From the listing below, copy only the lines running from the line that contains "VH D54S beside" to the line that contains "Q: What is the", both included.

[Start of Attachment]

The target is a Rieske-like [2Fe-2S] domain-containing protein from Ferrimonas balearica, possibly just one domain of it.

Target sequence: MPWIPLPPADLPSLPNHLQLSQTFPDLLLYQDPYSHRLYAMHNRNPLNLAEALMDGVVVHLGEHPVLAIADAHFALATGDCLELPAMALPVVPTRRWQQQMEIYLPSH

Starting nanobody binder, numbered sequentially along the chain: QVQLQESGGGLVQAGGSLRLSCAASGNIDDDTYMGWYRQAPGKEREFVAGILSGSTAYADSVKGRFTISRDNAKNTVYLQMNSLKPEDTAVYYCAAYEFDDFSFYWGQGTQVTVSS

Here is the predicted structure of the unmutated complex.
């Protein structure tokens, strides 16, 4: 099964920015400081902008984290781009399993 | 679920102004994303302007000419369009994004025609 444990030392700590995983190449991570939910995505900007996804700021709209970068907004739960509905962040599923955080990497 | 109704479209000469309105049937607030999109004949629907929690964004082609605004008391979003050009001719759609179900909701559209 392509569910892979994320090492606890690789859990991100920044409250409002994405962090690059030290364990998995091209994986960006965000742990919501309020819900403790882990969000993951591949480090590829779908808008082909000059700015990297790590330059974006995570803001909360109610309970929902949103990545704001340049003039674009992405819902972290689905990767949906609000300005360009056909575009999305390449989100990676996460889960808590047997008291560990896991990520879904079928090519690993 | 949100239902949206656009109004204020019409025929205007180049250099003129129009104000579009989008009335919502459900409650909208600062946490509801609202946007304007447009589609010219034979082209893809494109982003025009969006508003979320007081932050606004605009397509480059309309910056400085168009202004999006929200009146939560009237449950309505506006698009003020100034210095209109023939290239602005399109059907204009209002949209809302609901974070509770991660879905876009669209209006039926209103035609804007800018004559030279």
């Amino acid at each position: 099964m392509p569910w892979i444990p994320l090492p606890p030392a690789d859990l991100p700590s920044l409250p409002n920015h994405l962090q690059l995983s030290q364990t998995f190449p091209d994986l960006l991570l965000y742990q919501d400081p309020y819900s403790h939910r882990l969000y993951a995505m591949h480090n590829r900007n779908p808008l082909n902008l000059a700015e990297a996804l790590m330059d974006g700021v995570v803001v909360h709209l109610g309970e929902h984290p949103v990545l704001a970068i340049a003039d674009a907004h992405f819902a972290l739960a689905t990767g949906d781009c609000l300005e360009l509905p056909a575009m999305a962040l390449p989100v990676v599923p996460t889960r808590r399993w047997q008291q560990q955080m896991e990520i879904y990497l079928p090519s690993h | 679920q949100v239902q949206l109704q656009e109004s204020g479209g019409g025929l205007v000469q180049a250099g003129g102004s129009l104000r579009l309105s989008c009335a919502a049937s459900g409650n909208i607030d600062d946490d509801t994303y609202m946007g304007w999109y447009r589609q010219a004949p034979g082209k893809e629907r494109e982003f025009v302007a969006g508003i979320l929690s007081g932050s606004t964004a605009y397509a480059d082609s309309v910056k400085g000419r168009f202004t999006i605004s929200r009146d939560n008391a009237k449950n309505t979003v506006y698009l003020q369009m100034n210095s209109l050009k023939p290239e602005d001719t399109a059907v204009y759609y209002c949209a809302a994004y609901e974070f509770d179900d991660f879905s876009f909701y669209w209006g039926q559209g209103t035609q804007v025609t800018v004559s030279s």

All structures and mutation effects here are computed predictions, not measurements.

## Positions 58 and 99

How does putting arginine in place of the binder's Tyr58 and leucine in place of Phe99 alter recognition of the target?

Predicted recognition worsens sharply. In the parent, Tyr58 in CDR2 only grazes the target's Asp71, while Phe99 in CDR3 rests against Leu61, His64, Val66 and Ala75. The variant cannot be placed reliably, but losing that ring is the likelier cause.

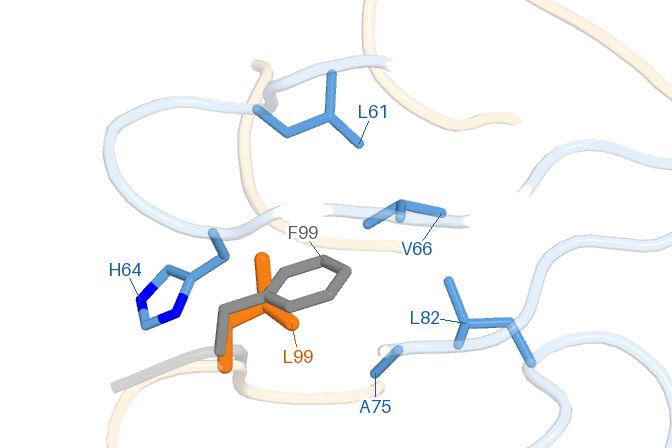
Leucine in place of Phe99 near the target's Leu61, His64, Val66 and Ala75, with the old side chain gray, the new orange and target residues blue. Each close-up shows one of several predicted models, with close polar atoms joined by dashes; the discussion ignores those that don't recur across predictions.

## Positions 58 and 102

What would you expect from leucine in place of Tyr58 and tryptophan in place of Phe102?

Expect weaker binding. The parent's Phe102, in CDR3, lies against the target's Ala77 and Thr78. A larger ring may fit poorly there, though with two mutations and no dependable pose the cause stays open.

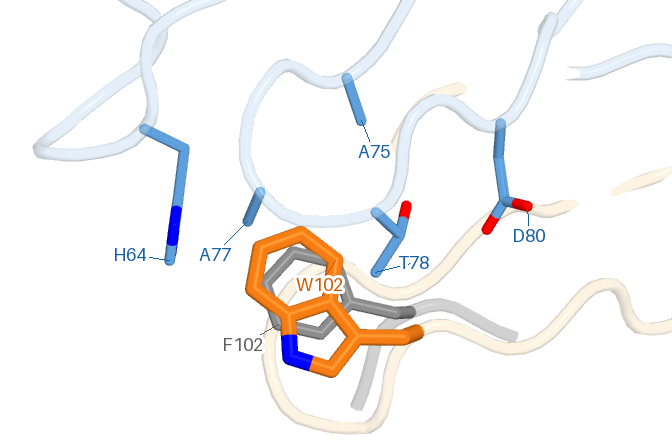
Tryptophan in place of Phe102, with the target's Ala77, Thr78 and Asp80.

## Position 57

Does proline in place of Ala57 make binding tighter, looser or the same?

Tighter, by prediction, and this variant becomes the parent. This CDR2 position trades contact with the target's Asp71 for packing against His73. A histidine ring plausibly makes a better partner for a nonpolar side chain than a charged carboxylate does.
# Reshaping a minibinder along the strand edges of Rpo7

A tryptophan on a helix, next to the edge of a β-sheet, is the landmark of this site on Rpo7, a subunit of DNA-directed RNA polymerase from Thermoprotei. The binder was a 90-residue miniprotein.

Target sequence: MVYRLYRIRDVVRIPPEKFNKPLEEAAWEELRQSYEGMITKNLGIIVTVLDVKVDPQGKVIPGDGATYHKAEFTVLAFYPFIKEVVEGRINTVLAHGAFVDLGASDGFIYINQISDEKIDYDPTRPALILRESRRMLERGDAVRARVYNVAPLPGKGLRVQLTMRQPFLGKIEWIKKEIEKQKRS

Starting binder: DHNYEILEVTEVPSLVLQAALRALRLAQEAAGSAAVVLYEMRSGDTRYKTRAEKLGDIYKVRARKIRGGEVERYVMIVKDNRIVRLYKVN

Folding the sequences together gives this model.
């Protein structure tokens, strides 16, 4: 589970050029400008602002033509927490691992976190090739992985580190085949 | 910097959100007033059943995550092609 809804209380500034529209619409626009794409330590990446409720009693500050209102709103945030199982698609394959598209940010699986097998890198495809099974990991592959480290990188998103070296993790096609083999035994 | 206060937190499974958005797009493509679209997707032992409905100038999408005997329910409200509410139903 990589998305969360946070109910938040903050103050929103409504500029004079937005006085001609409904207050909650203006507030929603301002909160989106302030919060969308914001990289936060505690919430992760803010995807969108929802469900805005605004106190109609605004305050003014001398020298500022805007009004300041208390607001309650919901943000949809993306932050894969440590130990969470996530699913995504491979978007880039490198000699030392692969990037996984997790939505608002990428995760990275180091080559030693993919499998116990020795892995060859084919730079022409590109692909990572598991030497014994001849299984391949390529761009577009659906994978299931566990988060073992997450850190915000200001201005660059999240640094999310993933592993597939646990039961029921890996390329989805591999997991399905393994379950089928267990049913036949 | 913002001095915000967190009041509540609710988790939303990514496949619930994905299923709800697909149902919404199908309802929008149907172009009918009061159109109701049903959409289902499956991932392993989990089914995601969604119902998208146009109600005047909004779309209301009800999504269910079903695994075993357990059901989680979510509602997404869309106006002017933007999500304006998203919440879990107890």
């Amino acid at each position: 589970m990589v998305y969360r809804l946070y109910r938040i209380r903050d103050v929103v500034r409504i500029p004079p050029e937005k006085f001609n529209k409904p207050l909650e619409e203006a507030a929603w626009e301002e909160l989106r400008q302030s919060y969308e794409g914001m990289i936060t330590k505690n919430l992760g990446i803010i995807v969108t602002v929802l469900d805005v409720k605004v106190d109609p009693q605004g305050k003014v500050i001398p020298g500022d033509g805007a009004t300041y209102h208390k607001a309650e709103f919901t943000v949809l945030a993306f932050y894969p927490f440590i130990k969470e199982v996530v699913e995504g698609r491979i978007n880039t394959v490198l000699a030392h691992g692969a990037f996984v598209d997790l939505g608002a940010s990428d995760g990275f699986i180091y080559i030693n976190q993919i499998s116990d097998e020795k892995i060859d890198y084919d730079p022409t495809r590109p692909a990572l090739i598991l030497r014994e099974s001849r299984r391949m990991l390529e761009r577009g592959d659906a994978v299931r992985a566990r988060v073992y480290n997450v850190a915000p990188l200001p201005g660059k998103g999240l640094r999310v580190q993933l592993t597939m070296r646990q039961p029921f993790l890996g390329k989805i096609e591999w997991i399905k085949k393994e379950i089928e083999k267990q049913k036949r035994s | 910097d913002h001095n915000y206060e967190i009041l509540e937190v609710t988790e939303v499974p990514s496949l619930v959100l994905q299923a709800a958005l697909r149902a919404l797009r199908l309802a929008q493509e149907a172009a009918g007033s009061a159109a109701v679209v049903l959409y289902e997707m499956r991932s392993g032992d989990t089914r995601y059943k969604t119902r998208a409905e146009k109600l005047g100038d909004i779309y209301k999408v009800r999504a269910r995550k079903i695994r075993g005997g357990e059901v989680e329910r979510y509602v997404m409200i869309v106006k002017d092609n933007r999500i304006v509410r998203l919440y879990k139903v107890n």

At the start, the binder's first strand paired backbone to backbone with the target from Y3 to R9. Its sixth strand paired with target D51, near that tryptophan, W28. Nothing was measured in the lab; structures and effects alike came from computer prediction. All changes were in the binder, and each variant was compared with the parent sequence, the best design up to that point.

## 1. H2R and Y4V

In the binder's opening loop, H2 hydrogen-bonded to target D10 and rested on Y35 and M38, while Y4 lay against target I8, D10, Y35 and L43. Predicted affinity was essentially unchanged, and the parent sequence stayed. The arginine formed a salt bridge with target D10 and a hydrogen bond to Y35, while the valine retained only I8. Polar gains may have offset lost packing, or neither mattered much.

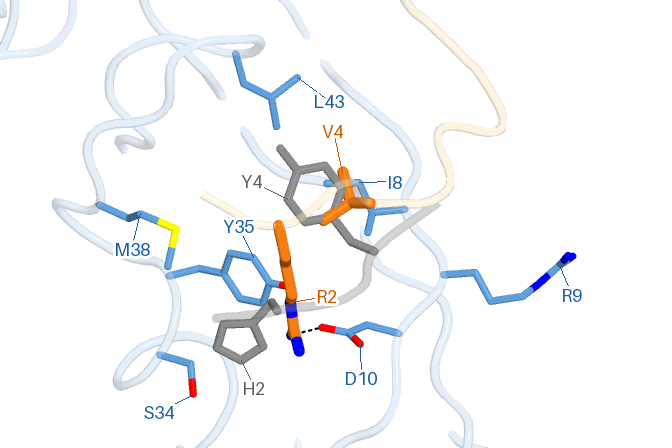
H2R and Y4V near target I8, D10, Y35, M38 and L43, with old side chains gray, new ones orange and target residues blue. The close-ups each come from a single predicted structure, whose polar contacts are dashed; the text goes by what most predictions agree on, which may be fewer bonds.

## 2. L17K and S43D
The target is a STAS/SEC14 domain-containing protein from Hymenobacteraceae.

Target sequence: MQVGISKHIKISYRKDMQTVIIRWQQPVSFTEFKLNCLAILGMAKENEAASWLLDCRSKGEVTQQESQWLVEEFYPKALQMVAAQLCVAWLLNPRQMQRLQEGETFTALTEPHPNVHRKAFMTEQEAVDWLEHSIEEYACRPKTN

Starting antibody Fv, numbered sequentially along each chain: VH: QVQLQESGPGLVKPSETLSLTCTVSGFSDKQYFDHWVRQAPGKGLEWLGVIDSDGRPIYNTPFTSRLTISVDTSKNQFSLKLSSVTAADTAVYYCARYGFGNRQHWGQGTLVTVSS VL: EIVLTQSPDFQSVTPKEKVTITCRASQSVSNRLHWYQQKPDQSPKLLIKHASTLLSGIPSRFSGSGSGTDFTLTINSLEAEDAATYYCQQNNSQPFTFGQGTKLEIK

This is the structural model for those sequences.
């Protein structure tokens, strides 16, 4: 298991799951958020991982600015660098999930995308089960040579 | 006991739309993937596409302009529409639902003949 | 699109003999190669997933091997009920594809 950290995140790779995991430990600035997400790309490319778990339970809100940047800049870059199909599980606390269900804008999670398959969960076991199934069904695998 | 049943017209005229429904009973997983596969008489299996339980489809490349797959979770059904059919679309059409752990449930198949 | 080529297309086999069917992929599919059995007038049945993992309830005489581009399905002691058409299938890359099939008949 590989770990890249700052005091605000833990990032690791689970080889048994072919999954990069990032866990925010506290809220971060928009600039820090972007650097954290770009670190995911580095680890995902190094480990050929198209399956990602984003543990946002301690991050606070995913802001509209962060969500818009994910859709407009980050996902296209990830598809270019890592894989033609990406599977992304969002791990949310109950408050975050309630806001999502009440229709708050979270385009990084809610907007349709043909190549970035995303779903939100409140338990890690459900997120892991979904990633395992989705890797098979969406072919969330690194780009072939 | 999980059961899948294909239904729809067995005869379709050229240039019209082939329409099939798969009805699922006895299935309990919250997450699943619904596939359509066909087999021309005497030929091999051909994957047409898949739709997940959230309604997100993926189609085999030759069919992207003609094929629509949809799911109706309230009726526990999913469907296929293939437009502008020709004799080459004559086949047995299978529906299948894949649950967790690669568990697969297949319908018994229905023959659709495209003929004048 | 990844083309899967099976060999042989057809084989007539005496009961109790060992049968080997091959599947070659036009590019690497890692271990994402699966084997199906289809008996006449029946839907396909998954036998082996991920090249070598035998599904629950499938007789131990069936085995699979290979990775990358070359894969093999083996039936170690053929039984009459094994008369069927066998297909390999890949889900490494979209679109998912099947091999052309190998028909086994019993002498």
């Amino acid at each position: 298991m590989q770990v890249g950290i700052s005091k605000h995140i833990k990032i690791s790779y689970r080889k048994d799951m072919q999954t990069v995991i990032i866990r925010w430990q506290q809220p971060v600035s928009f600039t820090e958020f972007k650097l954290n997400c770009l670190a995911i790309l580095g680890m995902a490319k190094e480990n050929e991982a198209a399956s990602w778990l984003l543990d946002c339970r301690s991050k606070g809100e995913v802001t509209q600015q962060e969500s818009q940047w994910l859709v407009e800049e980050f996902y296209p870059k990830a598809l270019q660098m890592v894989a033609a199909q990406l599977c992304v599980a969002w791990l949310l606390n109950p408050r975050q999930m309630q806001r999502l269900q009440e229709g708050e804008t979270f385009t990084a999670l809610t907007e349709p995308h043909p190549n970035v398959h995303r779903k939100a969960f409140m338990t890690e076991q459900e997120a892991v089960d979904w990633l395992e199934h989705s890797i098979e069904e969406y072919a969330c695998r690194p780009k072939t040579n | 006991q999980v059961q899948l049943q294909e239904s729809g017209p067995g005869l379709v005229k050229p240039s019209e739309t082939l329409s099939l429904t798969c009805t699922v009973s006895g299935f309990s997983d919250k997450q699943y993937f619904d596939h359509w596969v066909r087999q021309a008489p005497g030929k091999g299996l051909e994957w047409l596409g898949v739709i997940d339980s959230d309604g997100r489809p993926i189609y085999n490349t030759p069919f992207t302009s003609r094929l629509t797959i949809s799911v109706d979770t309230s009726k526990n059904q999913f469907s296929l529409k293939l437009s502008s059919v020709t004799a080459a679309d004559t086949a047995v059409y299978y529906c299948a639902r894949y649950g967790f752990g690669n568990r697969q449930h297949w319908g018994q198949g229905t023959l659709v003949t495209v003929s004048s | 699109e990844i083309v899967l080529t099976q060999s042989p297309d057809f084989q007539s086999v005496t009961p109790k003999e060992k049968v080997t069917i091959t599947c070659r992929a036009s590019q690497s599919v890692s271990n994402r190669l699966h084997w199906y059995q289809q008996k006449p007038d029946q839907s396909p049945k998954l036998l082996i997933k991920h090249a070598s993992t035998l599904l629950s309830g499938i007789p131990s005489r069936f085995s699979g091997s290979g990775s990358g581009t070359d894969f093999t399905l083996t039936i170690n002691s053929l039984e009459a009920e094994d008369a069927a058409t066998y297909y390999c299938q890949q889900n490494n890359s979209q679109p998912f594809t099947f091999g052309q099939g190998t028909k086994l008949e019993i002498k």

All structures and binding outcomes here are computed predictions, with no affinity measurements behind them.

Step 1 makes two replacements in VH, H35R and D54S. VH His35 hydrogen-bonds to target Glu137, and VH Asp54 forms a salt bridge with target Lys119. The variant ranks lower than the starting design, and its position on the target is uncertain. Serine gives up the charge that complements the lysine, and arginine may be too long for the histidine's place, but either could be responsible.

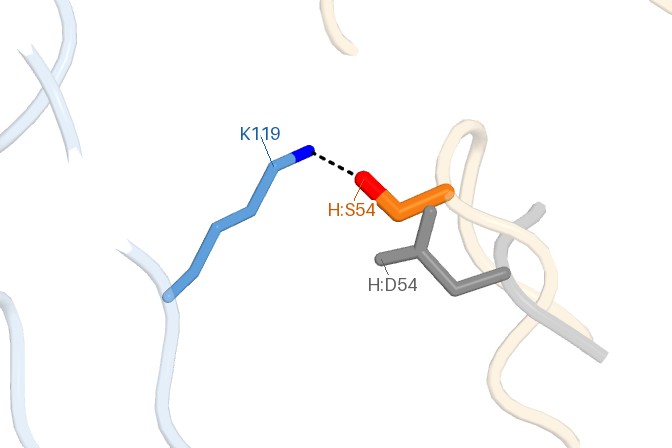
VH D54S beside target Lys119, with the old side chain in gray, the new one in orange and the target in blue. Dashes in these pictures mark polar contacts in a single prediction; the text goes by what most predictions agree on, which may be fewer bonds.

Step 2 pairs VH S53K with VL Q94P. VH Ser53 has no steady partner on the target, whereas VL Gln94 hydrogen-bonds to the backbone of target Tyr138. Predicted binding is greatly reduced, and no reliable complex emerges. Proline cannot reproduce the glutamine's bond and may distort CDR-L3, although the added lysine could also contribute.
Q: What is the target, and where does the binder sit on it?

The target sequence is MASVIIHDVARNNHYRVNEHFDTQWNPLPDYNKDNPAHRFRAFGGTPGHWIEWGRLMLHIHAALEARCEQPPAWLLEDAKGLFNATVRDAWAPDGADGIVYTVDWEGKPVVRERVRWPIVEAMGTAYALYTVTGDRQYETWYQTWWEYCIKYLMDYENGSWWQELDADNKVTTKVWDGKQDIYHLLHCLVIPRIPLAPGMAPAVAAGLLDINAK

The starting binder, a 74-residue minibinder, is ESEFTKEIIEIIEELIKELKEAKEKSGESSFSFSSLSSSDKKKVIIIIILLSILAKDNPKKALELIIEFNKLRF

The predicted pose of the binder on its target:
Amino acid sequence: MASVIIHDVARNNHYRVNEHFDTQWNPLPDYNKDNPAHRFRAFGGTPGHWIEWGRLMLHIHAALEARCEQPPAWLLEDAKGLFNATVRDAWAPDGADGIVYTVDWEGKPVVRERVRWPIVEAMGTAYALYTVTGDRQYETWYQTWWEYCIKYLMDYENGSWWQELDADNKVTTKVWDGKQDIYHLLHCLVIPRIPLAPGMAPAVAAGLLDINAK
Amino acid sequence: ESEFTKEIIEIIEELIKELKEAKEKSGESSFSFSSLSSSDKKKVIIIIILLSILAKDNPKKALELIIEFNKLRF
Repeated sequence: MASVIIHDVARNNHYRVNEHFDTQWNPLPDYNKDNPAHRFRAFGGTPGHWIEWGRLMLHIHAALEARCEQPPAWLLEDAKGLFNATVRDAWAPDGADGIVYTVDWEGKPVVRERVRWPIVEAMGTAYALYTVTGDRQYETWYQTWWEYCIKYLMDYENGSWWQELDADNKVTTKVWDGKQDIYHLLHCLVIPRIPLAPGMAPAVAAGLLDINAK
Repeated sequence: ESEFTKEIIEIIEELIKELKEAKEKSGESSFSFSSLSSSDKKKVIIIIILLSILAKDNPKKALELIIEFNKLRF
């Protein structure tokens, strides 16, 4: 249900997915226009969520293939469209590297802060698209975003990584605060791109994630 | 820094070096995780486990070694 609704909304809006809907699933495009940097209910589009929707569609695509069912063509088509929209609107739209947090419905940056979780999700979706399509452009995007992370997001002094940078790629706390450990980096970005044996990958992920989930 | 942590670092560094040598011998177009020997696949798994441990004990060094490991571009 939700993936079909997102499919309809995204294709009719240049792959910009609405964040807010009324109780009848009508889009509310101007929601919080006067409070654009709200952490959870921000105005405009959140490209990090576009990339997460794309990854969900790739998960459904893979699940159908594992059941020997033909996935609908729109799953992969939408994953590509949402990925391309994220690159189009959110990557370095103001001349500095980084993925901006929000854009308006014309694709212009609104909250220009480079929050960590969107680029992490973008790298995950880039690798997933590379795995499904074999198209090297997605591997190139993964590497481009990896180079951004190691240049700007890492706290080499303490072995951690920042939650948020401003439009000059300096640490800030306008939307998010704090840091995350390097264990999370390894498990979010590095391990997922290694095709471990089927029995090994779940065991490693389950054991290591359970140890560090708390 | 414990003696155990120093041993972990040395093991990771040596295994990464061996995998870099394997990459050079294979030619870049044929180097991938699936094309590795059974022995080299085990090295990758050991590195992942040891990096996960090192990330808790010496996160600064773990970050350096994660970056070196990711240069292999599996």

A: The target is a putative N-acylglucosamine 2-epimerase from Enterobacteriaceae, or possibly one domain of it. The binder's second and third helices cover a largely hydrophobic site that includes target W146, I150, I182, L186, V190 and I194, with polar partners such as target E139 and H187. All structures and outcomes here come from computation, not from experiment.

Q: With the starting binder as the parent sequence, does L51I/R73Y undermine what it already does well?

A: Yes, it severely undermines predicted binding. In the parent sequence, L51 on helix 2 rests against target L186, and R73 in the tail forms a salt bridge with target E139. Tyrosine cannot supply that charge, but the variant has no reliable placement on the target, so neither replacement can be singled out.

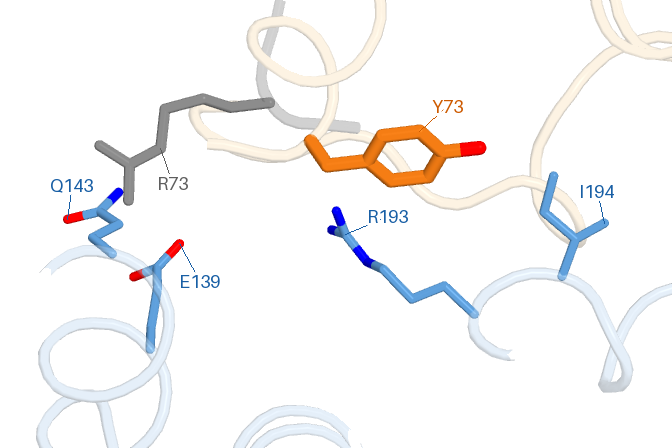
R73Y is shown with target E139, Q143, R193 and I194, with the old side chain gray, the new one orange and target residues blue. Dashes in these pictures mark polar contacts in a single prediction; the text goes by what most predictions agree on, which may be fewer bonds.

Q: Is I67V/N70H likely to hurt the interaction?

[End of Attachment]

Solution to the problem:
VH D54S beside target Lys119, with the old side chain in gray, the new one in orange and the target in blue. Dashes in these pictures mark polar contacts in a single prediction; the text goes by what most predictions agree on, which may be fewer bonds.

Step 2 pairs VH S53K with VL Q94P. VH Ser53 has no steady partner on the target, whereas VL Gln94 hydrogen-bonds to the backbone of target Tyr138. Predicted binding is greatly reduced, and no reliable complex emerges. Proline cannot reproduce the glutamine's bond and may distort CDR-L3, although the added lysine could also contribute.
Q: What is the target, and where does the binder sit on it?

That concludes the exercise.